Dataset entries:
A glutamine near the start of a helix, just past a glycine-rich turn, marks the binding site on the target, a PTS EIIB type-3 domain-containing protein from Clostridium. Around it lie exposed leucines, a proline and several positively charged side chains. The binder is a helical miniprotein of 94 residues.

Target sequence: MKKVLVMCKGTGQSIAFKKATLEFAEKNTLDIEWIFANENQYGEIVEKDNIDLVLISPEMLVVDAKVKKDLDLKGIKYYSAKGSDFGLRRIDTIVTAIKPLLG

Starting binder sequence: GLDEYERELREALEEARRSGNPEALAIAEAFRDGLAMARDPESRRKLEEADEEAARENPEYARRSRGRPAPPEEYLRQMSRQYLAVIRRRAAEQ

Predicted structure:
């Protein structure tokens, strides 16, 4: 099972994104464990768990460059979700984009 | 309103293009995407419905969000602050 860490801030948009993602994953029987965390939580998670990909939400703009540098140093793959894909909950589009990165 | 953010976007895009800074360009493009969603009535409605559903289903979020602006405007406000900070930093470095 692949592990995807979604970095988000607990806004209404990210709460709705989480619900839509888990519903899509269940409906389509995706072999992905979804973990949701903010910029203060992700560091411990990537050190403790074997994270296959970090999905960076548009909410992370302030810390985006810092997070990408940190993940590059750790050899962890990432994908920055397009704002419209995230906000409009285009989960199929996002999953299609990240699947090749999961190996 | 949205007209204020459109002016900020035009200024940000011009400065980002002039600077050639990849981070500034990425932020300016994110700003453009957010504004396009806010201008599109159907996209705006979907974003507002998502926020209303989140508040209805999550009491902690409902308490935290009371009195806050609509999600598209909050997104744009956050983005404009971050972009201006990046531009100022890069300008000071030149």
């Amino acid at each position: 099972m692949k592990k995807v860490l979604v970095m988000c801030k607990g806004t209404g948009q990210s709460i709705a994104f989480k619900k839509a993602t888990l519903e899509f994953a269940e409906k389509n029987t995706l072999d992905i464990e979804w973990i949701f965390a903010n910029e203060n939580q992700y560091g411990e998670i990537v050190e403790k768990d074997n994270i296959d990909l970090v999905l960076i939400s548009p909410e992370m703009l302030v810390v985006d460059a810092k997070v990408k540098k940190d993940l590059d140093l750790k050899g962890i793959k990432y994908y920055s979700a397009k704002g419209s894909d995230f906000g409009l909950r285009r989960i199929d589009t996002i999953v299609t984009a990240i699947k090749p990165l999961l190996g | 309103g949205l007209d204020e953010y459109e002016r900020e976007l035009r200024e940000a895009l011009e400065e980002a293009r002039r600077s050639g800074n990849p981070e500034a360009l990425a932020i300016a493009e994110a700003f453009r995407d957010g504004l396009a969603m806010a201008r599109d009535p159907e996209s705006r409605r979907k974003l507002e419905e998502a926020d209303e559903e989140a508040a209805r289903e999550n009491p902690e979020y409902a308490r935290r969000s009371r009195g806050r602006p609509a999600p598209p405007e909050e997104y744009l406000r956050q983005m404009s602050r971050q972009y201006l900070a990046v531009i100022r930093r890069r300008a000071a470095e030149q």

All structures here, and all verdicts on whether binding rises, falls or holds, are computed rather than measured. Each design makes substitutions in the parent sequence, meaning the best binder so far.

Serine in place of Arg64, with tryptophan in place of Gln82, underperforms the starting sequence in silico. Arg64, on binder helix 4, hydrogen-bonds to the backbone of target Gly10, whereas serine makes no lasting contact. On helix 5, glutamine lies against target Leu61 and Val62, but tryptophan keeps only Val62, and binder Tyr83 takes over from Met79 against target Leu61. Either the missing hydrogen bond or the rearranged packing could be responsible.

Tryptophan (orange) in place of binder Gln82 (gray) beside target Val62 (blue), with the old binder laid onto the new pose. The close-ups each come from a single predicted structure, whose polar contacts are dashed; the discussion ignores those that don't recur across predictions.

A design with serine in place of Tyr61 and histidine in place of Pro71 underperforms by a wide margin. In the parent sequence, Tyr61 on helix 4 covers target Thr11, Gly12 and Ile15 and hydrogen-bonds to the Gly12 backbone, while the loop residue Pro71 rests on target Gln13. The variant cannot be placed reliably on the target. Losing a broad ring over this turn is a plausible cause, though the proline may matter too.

ASSIGNMENT
Your answer should consist only of the lines above between the line holding "All structures here, and" and the line holding "Serine in place of Arg64, with", inclusive, each transcribed exactly.

SOLVED EXERCISE
All structures here, and all verdicts on whether binding rises, falls or holds, are computed rather than measured. Each design makes substitutions in the parent sequence, meaning the best binder so far.

Serine in place of Arg64, with tryptophan in place of Gln82, underperforms the starting sequence in silico. Arg64, on binder helix 4, hydrogen-bonds to the backbone of target Gly10, whereas serine makes no lasting contact. On helix 5, glutamine lies against target Leu61 and Val62, but tryptophan keeps only Val62, and binder Tyr83 takes over from Met79 against target Leu61. Either the missing hydrogen bond or the rearranged packing could be responsible.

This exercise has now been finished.